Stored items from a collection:
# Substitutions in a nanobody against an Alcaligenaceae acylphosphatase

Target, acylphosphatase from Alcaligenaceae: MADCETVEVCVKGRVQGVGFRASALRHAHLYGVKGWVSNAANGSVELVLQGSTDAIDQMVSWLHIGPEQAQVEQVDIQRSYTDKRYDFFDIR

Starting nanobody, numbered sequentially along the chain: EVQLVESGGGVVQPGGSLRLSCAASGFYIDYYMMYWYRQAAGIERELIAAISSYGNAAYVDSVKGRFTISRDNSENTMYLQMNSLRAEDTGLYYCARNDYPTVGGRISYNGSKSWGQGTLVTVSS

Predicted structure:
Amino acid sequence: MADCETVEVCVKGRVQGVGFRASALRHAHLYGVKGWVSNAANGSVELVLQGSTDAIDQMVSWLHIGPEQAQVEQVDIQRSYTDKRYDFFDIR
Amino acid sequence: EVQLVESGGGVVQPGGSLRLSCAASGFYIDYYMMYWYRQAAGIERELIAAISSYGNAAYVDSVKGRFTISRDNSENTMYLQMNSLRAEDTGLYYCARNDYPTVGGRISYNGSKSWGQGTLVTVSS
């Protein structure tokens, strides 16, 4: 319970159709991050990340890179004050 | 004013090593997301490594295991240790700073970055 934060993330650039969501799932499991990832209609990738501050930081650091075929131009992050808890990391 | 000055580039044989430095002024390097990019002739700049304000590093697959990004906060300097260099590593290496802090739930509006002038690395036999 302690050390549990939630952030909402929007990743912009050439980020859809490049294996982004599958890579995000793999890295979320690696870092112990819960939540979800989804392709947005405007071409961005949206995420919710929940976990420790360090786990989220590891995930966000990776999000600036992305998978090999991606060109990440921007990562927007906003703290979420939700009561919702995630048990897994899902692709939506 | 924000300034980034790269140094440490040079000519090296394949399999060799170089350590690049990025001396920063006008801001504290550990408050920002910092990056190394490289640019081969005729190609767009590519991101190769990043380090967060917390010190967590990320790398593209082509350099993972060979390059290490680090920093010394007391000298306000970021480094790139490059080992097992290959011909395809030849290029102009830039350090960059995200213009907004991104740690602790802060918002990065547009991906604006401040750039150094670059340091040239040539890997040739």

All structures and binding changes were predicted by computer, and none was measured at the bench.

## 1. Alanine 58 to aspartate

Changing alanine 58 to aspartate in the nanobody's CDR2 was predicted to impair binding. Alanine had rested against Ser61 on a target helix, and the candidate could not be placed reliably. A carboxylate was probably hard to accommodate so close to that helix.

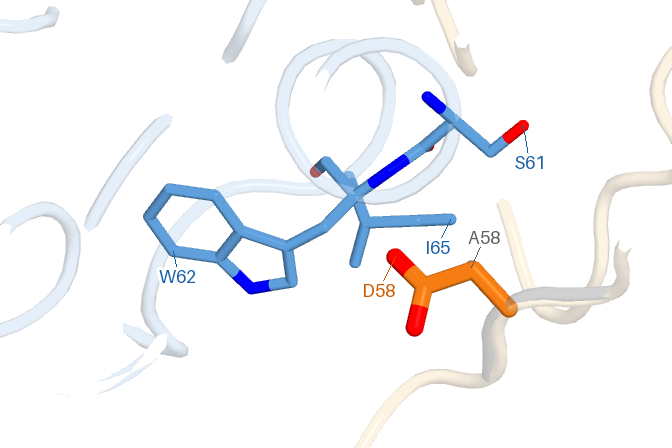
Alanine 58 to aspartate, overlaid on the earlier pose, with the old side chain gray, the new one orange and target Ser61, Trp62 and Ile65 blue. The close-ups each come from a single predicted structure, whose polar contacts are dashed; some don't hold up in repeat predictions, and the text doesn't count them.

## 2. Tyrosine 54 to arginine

Task prompt: Your task is to set down every entry exactly, leaving out any picture it contains.

Response box:
# Substitutions in a nanobody against an Alcaligenaceae acylphosphatase

Target, acylphosphatase from Alcaligenaceae: MADCETVEVCVKGRVQGVGFRASALRHAHLYGVKGWVSNAANGSVELVLQGSTDAIDQMVSWLHIGPEQAQVEQVDIQRSYTDKRYDFFDIR

Starting nanobody, numbered sequentially along the chain: EVQLVESGGGVVQPGGSLRLSCAASGFYIDYYMMYWYRQAAGIERELIAAISSYGNAAYVDSVKGRFTISRDNSENTMYLQMNSLRAEDTGLYYCARNDYPTVGGRISYNGSKSWGQGTLVTVSS

Predicted structure:
Amino acid sequence: MADCETVEVCVKGRVQGVGFRASALRHAHLYGVKGWVSNAANGSVELVLQGSTDAIDQMVSWLHIGPEQAQVEQVDIQRSYTDKRYDFFDIR
Amino acid sequence: EVQLVESGGGVVQPGGSLRLSCAASGFYIDYYMMYWYRQAAGIERELIAAISSYGNAAYVDSVKGRFTISRDNSENTMYLQMNSLRAEDTGLYYCARNDYPTVGGRISYNGSKSWGQGTLVTVSS
């Protein structure tokens, strides 16, 4: 319970159709991050990340890179004050 | 004013090593997301490594295991240790700073970055 934060993330650039969501799932499991990832209609990738501050930081650091075929131009992050808890990391 | 000055580039044989430095002024390097990019002739700049304000590093697959990004906060300097260099590593290496802090739930509006002038690395036999 302690050390549990939630952030909402929007990743912009050439980020859809490049294996982004599958890579995000793999890295979320690696870092112990819960939540979800989804392709947005405007071409961005949206995420919710929940976990420790360090786990989220590891995930966000990776999000600036992305998978090999991606060109990440921007990562927007906003703290979420939700009561919702995630048990897994899902692709939506 | 924000300034980034790269140094440490040079000519090296394949399999060799170089350590690049990025001396920063006008801001504290550990408050920002910092990056190394490289640019081969005729190609767009590519991101190769990043380090967060917390010190967590990320790398593209082509350099993972060979390059290490680090920093010394007391000298306000970021480094790139490059080992097992290959011909395809030849290029102009830039350090960059995200213009907004991104740690602790802060918002990065547009991906604006401040750039150094670059340091040239040539890997040739």

All structures and binding changes were predicted by computer, and none was measured at the bench.

## 1. Alanine 58 to aspartate

Changing alanine 58 to aspartate in the nanobody's CDR2 was predicted to impair binding. Alanine had rested against Ser61 on a target helix, and the candidate could not be placed reliably. A carboxylate was probably hard to accommodate so close to that helix.

Alanine 58 to aspartate, overlaid on the earlier pose, with the old side chain gray, the new one orange and target Ser61, Trp62 and Ile65 blue. The close-ups each come from a single predicted structure, whose polar contacts are dashed; some don't hold up in repeat predictions, and the text doesn't count them.

## 2. Tyrosine 54 to arginine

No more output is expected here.